In other words: how do we avoid becoming part of the 65% that doesn't succeed in implementing Scrum? Does anyone know?

Tuesday, February 27, 2007

Agile is about the people

When Steve Yegg's article on the good and bad of agile development showed up in my feed reader a few months ago, I decided to pass on it. The summaries I saw sounded too much like Steve just needed to vent hist frustration with all the agile hype. Which is fine by me, but doesn't make it onto my already overpopulated reading stack.

But today one of my many managers put the article on my desk, saying it was an interesting read for him. I know when not to argue, so I read it on my way home. Don't worry, I travel by public transport so didn't endanger anyone. Although I did draw some attention by nodding in approval and making snorting noises while reading.

Steve has some very valid points about the whole Agile Methodology hype. Luckily he also tells plenty about a place where development is done in a less then formal way very successfully: Google. We all hear the stories about why Google is such a great place to work. But Steve provides insight in why it actually pays for Google to be such a great place to work. If you're interested in that, just read Steve's article. I just want to talk a bit more about my experience with agile processes.

I've seen less formal development processes work and I've seen them fail. I'm still trying to figure out what causes success or failure. But I'm getting more and more convinced that it isn't caused by the project and it isn't caused by the process; it is caused by the people.

When agile processes worked for me, it was because the people took ownership and felt in control of their project.

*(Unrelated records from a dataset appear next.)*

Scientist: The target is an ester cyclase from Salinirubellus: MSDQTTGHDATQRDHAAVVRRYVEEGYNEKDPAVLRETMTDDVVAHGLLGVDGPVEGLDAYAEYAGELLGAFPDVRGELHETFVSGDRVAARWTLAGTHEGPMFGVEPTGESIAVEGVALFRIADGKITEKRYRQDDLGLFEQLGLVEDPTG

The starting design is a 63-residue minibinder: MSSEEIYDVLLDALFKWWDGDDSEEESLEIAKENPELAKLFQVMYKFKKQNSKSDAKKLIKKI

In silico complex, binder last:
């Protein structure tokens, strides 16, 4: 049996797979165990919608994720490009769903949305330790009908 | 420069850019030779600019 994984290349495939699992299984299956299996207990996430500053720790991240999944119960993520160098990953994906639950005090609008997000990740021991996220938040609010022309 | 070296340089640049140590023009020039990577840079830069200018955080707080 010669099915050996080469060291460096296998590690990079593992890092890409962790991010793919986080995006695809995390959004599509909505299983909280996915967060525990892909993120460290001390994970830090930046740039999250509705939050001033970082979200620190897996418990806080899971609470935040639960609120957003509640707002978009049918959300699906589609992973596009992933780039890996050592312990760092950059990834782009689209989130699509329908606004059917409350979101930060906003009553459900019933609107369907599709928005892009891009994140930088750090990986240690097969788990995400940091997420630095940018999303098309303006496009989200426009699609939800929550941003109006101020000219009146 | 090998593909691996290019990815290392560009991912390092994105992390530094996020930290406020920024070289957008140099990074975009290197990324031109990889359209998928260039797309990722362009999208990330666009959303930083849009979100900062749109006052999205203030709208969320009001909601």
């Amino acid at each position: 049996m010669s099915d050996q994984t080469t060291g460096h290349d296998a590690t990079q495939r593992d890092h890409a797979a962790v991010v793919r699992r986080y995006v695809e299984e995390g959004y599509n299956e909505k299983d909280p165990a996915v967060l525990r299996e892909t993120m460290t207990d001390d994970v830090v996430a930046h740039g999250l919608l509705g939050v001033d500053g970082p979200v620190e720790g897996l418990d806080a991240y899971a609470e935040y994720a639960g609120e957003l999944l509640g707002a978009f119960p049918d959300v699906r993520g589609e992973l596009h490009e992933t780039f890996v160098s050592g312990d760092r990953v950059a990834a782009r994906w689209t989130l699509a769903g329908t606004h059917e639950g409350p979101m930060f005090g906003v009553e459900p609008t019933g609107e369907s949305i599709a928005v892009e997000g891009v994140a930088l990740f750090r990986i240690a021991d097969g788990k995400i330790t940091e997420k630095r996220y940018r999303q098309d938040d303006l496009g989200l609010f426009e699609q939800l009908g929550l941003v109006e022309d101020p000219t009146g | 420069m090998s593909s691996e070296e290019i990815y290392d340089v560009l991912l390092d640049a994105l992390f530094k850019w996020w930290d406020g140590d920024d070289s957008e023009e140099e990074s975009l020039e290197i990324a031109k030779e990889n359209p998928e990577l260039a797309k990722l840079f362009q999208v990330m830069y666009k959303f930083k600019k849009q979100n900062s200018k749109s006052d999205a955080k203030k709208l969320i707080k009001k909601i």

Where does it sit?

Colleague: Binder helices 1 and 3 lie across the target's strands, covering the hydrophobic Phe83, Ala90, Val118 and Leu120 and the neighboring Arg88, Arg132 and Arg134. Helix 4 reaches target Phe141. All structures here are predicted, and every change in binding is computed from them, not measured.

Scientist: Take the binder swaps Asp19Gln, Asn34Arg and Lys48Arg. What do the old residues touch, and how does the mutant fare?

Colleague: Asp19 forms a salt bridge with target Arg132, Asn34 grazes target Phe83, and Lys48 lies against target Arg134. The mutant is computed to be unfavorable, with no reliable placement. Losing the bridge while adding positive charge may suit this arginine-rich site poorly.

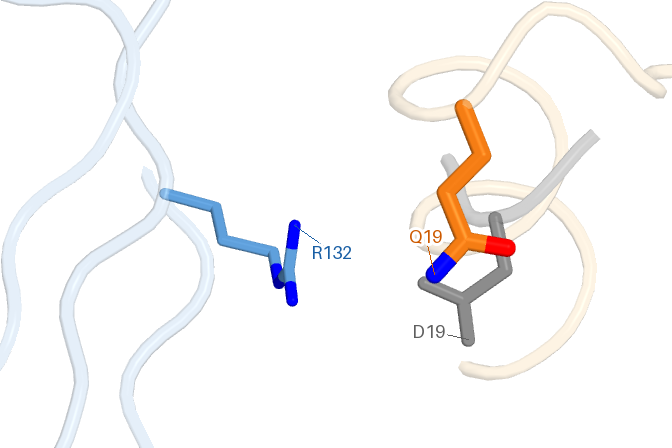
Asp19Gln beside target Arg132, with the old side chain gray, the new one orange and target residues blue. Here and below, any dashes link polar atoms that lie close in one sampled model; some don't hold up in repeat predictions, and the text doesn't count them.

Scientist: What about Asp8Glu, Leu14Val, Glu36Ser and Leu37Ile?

The ownership wasn't imposed upon them from above by a manager. The responsibility was taken by them from feeling involved in the project. Simply by letting people make their own call in most cases, they took ownership of the project and thus took responsibility for its success. Which also means they took credit in the success of the project. I've never worked with an incentive system such as Google's, but even smaller rewards work wonders here.

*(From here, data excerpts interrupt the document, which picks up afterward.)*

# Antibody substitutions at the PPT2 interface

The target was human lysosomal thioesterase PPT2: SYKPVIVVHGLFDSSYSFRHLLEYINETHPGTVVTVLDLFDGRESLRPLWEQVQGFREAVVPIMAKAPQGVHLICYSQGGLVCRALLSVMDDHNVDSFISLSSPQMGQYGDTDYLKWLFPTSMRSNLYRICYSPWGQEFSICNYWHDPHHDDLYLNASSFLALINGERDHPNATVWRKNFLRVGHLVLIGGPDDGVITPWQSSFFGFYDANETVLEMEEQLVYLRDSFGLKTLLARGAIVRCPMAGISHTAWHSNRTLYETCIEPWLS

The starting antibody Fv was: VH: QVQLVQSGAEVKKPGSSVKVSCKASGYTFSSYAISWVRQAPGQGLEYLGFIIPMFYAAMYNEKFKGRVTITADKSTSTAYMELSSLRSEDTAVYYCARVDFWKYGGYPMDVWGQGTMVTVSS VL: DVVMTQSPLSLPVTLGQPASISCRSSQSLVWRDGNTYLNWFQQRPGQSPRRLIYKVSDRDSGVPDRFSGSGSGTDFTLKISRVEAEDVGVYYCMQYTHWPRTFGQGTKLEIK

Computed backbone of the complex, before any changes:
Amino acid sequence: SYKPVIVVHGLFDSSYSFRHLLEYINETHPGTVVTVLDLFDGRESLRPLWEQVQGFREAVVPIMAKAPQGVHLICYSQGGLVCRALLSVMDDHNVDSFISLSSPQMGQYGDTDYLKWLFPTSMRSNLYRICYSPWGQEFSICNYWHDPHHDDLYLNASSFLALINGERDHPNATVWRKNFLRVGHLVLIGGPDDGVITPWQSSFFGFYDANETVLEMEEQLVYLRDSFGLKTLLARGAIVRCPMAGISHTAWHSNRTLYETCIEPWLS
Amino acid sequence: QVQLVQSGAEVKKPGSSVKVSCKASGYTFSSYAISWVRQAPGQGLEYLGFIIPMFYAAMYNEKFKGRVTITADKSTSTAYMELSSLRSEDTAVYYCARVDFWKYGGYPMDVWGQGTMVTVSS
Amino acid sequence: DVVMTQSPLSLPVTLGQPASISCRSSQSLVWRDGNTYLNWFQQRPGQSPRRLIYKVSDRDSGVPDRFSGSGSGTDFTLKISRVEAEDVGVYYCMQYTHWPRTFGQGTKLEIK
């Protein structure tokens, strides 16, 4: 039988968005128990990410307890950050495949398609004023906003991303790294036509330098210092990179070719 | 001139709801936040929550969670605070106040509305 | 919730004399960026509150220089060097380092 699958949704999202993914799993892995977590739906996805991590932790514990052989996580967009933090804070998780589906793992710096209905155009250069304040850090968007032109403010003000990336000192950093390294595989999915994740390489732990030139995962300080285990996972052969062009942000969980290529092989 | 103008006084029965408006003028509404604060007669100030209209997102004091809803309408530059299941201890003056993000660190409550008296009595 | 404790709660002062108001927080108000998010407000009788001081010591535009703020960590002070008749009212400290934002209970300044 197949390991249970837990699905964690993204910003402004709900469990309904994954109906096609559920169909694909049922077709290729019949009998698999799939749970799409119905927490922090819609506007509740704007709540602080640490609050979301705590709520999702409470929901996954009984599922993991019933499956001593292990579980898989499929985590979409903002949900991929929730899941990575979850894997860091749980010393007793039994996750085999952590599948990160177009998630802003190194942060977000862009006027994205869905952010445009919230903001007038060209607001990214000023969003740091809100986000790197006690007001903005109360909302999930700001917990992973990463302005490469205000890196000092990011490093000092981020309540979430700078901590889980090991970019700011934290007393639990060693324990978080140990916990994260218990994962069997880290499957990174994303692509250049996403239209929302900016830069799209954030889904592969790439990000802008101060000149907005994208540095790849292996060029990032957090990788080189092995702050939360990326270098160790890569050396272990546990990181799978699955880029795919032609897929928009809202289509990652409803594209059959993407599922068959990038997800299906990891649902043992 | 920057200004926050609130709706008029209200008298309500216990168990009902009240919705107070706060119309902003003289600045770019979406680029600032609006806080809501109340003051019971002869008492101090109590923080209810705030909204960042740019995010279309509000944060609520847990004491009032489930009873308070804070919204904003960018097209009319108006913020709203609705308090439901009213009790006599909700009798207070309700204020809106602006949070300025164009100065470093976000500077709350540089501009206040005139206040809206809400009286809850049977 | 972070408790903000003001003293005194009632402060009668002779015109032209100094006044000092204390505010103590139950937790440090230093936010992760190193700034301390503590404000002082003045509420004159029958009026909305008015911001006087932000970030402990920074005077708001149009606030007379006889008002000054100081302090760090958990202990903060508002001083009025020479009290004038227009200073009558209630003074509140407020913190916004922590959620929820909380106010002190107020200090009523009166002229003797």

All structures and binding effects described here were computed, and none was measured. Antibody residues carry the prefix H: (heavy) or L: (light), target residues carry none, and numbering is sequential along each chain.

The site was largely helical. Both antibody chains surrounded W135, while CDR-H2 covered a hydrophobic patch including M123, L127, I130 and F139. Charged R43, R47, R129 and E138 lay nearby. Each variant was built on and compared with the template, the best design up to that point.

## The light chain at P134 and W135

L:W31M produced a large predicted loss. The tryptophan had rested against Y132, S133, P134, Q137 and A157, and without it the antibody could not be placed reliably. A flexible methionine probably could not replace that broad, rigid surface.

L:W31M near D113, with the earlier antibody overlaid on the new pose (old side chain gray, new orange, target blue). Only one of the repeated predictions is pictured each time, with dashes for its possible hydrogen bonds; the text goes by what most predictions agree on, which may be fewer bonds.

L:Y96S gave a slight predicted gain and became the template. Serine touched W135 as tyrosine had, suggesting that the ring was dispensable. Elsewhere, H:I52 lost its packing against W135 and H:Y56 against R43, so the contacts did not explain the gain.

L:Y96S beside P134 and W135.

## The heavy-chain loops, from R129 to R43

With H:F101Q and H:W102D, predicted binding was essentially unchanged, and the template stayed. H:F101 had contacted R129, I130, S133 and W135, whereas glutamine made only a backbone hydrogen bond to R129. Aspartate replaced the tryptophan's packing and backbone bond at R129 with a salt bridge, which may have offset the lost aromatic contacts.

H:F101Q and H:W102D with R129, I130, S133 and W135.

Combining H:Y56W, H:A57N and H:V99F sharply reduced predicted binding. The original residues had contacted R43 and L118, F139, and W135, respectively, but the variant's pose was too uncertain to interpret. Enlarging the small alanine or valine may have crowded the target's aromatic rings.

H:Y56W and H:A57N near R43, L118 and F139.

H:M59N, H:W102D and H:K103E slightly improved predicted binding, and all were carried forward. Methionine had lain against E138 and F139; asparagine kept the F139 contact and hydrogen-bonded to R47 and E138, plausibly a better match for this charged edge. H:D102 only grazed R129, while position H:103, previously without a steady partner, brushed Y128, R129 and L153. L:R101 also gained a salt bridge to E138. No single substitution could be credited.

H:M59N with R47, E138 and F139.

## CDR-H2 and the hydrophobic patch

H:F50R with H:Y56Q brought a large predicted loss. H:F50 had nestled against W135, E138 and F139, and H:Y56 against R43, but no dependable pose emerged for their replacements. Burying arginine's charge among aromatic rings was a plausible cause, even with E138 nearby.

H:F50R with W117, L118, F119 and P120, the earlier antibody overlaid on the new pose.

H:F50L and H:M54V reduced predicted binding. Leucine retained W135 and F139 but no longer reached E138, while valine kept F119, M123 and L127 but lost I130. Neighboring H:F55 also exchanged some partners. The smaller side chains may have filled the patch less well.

The people also felt in control of the project. Progress was monitored (but not planned) by the project manager. And progress was even somewhat predictable. When unexpected problems got in the way of getting something done, it was clear what to do with the problem. Create a separate task/feature for it and get on with what you're working on. Sure the list of tasks would grow at times, much to the frustration of project managers that wanted to finalize the project. But at least it was there, out in the open and it couldn't be denied. And it was always clear for the developer what to do next: just look at the list.

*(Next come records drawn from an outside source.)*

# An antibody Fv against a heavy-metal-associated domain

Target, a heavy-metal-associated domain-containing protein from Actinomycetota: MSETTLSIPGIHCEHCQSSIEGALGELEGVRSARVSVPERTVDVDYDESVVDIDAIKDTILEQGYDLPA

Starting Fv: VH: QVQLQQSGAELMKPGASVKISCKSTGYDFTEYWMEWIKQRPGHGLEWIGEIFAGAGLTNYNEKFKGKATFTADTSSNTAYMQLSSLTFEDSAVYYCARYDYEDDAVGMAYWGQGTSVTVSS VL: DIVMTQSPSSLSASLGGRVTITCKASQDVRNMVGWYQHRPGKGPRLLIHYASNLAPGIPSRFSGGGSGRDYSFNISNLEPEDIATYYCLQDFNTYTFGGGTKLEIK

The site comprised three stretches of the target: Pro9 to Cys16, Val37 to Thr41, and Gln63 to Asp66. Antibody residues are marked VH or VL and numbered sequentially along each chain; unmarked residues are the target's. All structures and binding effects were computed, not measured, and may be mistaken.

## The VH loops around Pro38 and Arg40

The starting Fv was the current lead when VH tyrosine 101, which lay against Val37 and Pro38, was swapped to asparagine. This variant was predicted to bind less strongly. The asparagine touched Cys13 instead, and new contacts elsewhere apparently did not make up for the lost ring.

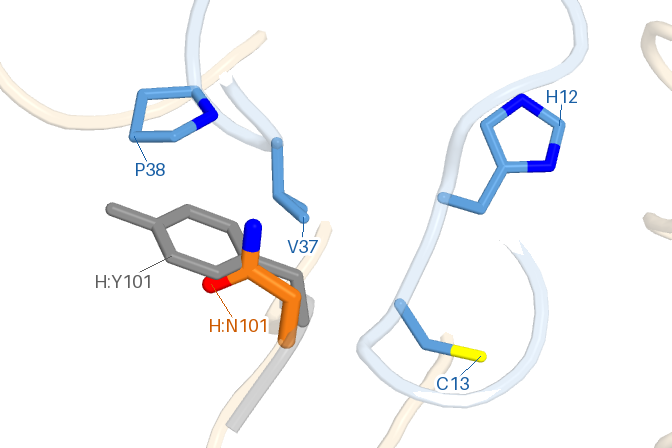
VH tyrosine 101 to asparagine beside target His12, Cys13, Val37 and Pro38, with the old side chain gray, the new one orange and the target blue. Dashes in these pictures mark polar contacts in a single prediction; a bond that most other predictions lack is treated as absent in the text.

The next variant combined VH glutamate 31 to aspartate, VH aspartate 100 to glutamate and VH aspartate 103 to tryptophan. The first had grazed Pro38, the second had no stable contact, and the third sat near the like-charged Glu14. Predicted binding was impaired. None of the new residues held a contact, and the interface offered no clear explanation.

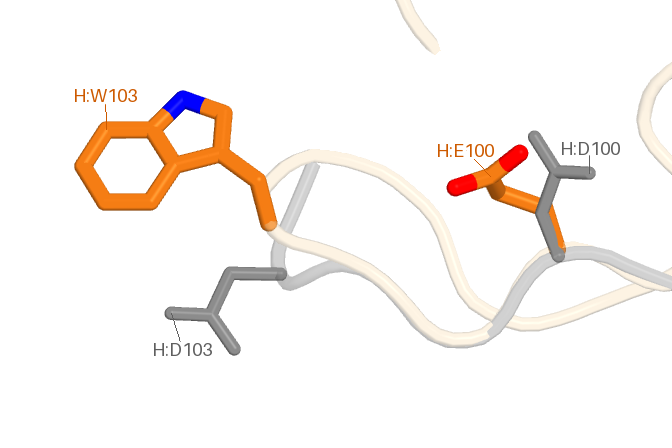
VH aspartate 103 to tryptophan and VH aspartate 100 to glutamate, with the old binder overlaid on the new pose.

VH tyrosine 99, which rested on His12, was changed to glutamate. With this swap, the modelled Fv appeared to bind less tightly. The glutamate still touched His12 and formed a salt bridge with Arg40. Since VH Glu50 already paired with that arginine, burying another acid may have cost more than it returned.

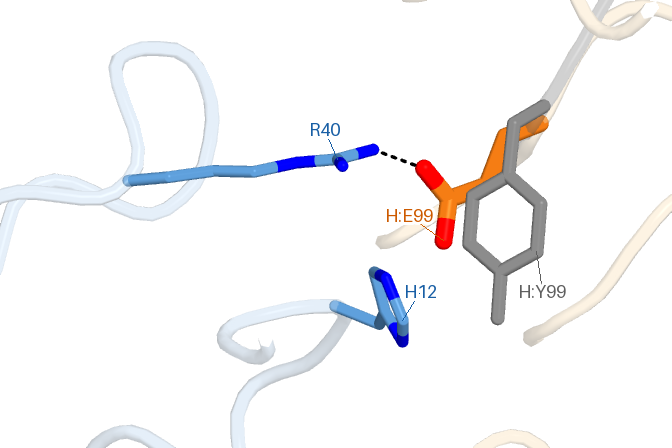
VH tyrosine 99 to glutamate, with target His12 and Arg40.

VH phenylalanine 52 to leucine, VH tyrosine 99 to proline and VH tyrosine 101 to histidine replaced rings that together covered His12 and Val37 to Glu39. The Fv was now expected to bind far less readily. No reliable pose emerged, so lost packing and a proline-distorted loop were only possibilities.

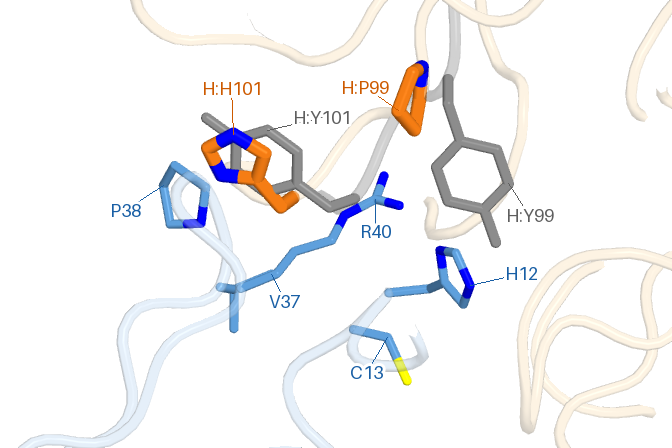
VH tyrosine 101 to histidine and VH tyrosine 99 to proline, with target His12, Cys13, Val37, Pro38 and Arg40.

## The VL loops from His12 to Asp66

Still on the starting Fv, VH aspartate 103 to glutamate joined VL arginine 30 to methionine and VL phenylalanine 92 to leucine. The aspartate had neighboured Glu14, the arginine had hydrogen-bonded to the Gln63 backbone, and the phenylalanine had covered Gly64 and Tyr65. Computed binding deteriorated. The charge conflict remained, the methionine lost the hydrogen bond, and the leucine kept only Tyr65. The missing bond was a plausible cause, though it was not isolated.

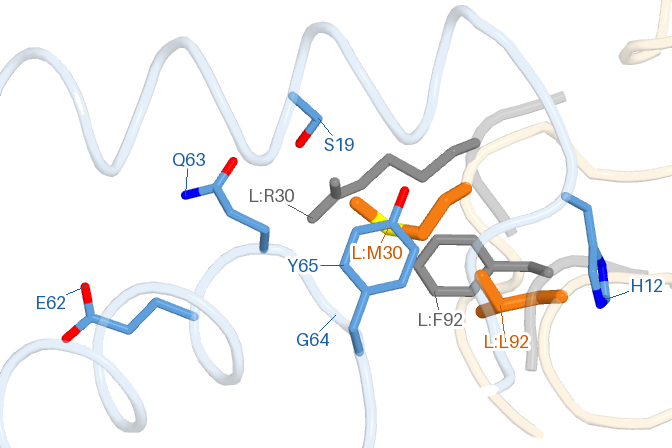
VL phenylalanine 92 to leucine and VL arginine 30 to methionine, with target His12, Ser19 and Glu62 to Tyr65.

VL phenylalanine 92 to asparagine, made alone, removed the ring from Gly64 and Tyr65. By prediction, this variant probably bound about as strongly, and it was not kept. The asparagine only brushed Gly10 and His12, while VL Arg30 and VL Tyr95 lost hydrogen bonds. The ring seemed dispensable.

But I've also seen the lack of a rigid process fail. In those cases people weren't taking ownership. And they certainly didn't feel in control of things. Like I said before, I'm still not entirely sure why this happened. But I have a feeling that the people themselves had something to do with it.

When someone isn't comfortable with the subject matter, he is not likely to take ownership. Solving this problem is actually quite easy: either he should get comfortable with the subject or he should not work on it.

The lack of feeling in control is slowly becoming more clear to me, in a large part thanks to insightful articles such as Steve's. We made people give estimates on tasks that were assigned to them. But often the people were not yet in control, so they couldn't give reliable estimates. This led to them not making their self-imposed deadlines, which many project managers like to point out in useless progress meetings. And if you hear a manager say "we're not making enough progress" week after week, you have to be pretty strong to keep your feeling of control.

That's why I like Steve's (or actually Google's) approach of not having estimates. Given enough tasks/features the size of the list will become enough to estimate by. If there were thirty items on the list a week ago and there are now twenty, a very simple estimate is that you'll need two more weeks to finish what's on the list. It might or might not be very accurate. But in my experience the same is true for estimates that take a lot more time to produce.